Am 19.10.2012 bemerkte die Klägerin nach Rückkehr von einer Wanderung, dass der bei der Beigeladenen (Kfz-Haftpflichtversicherung) versicherte Führer eines Pkw auf einem Parkplatz Probleme hatte. Die Klägerin vernahm laute Motorgeräusche und durchdrehende Reifen. Sie begab sich anschließend mit drei weiteren Personen zu dem Pkw. Zu einem Anschieben des Pkw kam es nicht. Stattdessen gelang es dem Pkw-Fahrer, doch noch den Rückwärtsgang einzulegen und zurückzufahren. Dabei erfasste der Pkw die Klägerin und überrollte diese. Die Klägerin erlitt  unter anderem Verletzungen am rechten Arm und rechten Ober- und Unterschenkel. Die Beklagte lehnt die Anerkennung dieses Ereignisses als Arbeitsunfall ab. Auch unter dem Aspekt der „Pannenhilfe“ komme ein Versicherungsschutz nach § 2 Abs. 2 SGB VII nicht in Betracht, da der Pkw tatsächlich verkehrstüchtig gewesen sei. Eine Panne habe objektiv gar nicht vorgelegen. Es sei nicht zu erkennen, dass die Klägerin und die sie begleitenden Personen mit der Absicht tätig geworden seien, beim Ausparken oder Zurücksetzen des Pkw zu helfen. Die Voraussetzungen des § 2 Abs. 1 Nr. 13a SGB VII seien ebenfalls nicht erfüllt.

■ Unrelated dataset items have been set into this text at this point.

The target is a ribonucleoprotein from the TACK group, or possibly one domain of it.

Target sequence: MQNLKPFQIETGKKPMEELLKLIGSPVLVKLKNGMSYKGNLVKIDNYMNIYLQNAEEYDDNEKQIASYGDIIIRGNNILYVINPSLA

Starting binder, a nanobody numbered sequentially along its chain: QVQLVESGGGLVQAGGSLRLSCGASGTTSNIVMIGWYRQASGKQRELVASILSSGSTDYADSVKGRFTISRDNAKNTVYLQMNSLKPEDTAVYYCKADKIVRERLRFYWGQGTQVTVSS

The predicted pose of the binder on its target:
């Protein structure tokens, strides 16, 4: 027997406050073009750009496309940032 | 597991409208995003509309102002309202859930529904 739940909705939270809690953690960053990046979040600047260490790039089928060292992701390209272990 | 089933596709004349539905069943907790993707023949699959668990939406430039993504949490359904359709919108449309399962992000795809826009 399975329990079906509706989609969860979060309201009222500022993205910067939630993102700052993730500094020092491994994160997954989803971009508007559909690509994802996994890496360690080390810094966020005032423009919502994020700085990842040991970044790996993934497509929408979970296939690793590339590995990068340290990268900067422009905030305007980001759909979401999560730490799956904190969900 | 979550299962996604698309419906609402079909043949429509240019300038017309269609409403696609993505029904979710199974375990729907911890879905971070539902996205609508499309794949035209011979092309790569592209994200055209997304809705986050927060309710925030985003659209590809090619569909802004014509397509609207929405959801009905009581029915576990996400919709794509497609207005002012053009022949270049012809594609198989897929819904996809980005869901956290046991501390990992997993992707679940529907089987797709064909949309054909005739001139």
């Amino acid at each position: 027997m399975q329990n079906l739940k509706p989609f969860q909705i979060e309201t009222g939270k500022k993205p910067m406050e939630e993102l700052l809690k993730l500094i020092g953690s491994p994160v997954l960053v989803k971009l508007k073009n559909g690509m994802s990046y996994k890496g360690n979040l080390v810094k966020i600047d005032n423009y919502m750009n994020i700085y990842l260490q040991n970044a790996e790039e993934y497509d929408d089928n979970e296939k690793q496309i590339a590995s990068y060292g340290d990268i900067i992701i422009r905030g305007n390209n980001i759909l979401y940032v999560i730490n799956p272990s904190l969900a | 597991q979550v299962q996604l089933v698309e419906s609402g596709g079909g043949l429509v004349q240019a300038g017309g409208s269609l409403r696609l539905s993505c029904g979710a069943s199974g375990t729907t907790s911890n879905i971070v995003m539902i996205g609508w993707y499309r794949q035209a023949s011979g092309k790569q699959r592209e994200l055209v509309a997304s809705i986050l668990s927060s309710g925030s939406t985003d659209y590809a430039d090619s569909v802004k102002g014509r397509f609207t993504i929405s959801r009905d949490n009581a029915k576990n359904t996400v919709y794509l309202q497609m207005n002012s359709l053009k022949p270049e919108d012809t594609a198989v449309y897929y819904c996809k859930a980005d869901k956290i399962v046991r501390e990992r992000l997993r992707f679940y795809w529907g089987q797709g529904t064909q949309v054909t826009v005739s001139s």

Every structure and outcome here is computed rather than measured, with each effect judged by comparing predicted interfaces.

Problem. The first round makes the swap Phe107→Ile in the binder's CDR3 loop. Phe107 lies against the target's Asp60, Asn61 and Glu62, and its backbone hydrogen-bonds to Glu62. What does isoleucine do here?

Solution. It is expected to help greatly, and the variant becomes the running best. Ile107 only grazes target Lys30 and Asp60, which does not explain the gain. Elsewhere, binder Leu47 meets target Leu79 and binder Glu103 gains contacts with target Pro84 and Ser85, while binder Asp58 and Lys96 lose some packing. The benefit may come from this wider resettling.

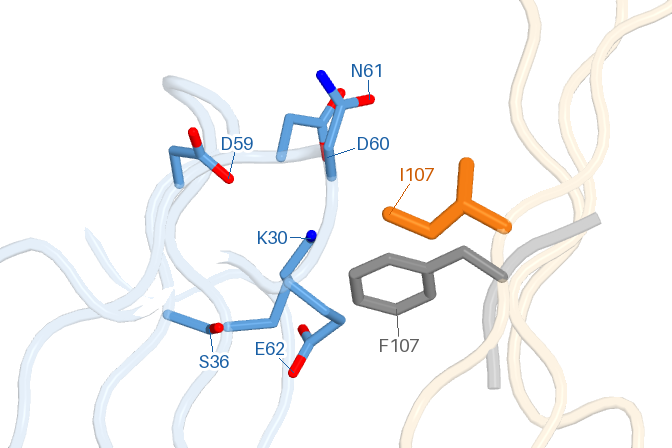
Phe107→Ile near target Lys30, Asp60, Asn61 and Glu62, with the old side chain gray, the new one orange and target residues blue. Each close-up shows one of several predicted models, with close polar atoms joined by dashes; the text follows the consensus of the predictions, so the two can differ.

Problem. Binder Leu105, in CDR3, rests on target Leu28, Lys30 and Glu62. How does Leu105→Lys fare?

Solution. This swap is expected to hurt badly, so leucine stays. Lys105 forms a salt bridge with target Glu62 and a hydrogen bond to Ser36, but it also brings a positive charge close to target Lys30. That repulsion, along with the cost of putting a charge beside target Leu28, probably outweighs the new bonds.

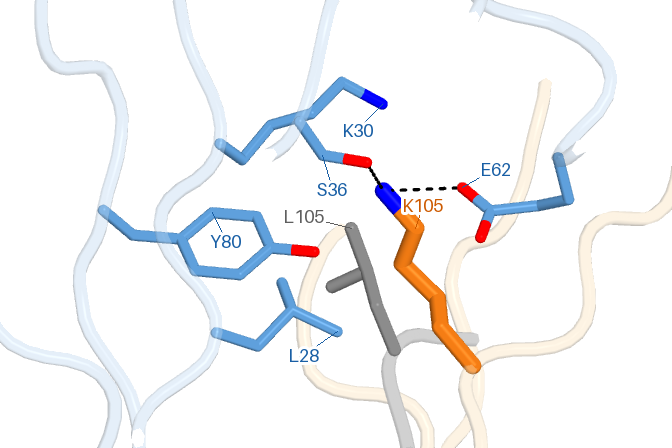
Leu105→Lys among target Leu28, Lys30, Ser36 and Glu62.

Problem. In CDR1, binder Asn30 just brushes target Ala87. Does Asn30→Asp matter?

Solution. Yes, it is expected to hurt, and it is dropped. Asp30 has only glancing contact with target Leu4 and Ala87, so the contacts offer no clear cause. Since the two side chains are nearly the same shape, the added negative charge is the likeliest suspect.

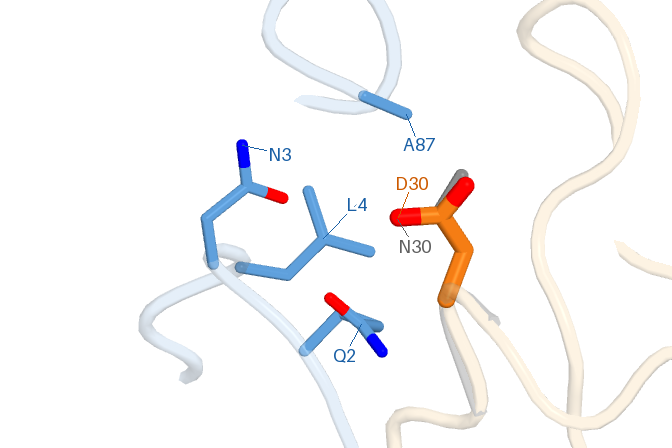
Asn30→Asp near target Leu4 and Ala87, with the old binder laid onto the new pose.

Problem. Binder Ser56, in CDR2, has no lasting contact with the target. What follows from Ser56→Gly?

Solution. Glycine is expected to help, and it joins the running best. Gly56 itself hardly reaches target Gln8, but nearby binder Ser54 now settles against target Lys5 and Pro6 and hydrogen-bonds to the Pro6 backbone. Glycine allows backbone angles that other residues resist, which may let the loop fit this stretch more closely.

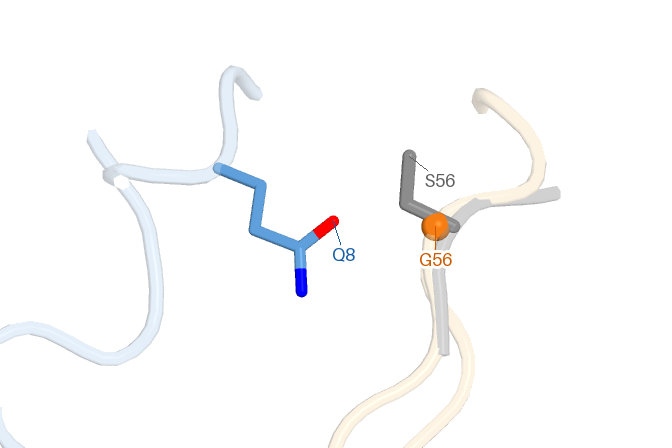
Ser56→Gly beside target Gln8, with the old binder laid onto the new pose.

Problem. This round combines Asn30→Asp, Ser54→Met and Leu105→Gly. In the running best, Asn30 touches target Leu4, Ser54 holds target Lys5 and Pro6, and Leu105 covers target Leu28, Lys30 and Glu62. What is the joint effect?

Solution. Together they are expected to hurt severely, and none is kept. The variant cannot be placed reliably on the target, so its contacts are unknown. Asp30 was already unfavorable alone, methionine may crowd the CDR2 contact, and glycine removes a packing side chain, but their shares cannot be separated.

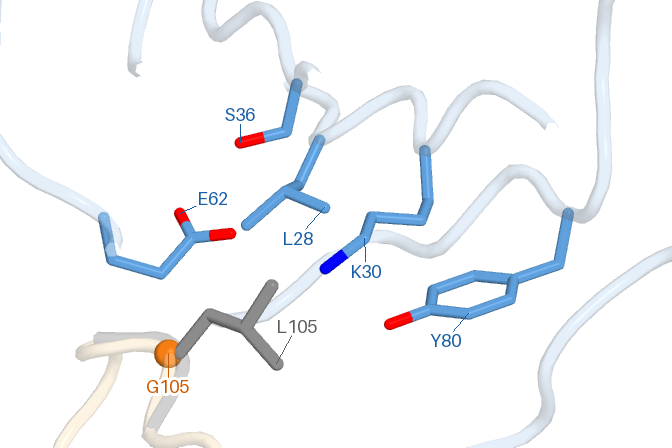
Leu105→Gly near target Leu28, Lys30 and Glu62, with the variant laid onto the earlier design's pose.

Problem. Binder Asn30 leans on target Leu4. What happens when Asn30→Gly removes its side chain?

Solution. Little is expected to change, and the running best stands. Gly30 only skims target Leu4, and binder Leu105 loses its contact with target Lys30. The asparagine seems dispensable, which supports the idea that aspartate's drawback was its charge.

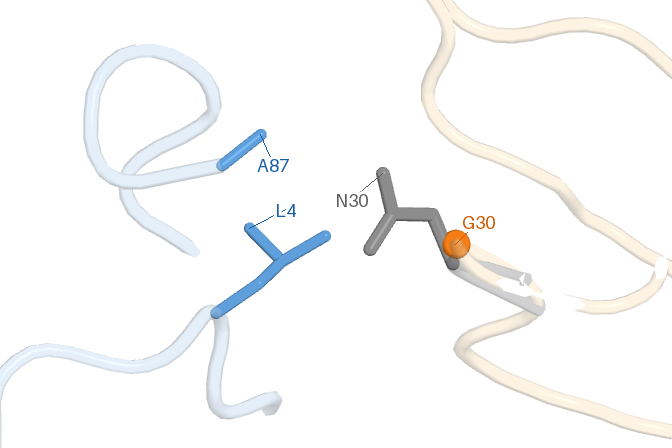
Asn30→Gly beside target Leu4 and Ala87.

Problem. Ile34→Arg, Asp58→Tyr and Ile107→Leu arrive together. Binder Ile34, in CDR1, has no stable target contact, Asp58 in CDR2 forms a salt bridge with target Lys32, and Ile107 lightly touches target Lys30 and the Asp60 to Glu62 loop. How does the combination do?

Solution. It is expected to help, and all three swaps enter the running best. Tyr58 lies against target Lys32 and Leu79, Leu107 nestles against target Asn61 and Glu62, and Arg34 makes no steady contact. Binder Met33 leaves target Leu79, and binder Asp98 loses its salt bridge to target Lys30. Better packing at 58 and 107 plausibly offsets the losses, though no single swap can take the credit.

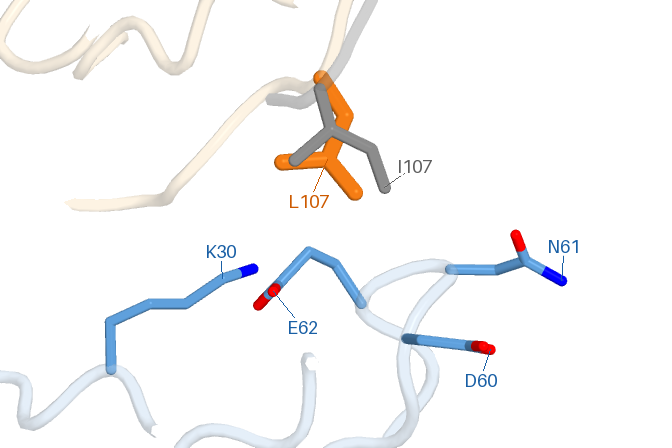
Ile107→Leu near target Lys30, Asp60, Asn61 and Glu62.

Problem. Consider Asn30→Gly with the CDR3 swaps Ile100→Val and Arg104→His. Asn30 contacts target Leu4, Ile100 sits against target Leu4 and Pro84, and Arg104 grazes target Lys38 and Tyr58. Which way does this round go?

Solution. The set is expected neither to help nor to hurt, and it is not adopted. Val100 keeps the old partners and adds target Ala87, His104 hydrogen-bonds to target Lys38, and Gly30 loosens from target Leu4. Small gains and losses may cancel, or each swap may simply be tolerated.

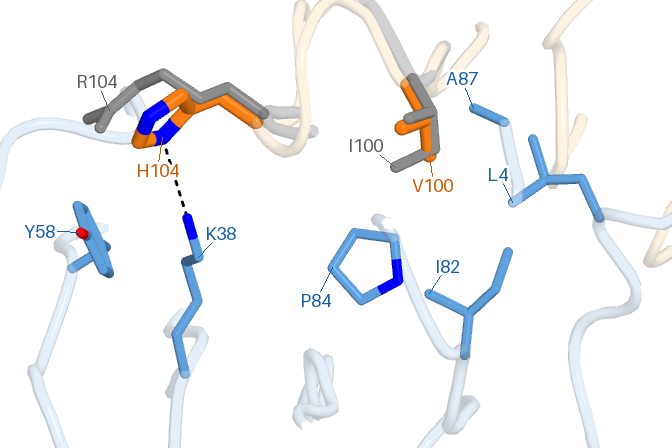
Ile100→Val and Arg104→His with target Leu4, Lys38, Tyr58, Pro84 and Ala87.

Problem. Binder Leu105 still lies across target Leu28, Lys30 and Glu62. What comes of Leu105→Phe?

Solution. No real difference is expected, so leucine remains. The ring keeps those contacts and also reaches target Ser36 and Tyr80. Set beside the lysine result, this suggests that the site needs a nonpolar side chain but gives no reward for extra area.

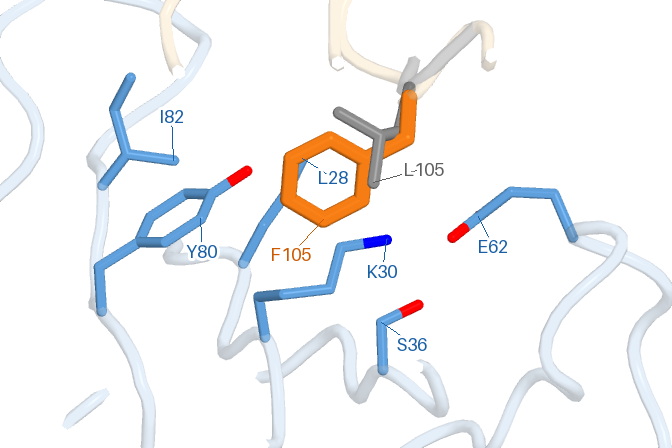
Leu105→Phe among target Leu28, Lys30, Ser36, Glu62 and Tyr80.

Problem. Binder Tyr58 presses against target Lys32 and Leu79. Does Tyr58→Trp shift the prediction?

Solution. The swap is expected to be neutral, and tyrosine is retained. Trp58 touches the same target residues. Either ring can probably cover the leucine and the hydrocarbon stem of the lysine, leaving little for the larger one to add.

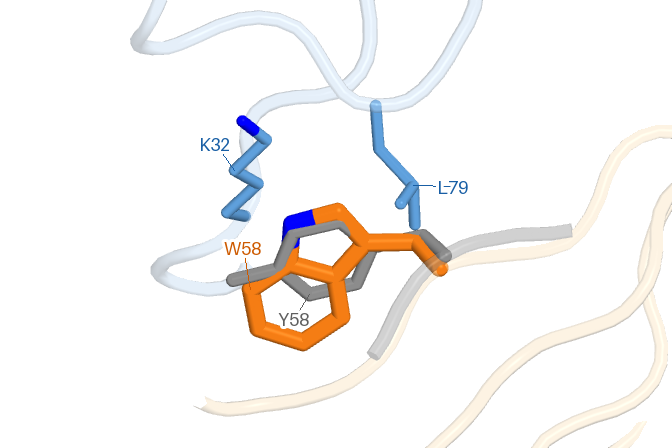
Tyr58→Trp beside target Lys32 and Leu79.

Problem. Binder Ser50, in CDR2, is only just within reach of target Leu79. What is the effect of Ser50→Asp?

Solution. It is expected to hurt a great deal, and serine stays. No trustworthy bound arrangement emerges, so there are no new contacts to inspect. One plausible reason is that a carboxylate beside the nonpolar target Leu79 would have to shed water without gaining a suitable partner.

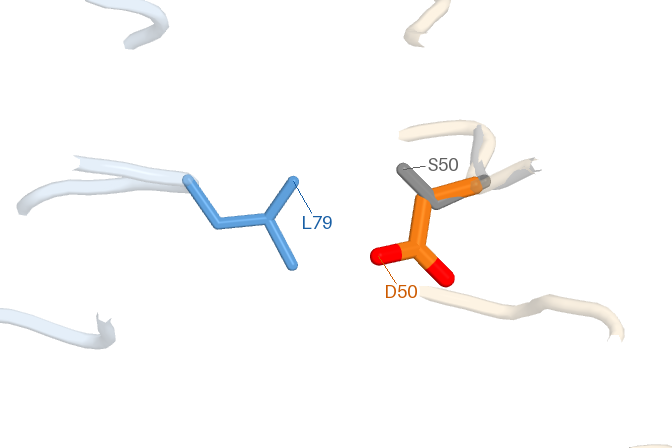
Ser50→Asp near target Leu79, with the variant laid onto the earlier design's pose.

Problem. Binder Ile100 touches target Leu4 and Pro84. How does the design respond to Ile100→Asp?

Die Klage wies das SG Gotha ab. Die Klägerin habe dem Fahrzeugführer allenfalls Hinweise zur Bedienung seines Pkw gegeben. Dies rechtfertige weder die Annahme einer sog. Wie-Beschäftigung noch einer Nothilfesituation. Dagegen richtet sich die Berufung der beigeladenen Kfz-Versicherung. Das SG trenne den einheitlichen Hilfeleistungsvorgang zu Unrecht und spalte ihn in zwei verschiedene Vorgänge künstlich auf. Das LSG hat die Klägerin persönlich und drei Zeugen gehört.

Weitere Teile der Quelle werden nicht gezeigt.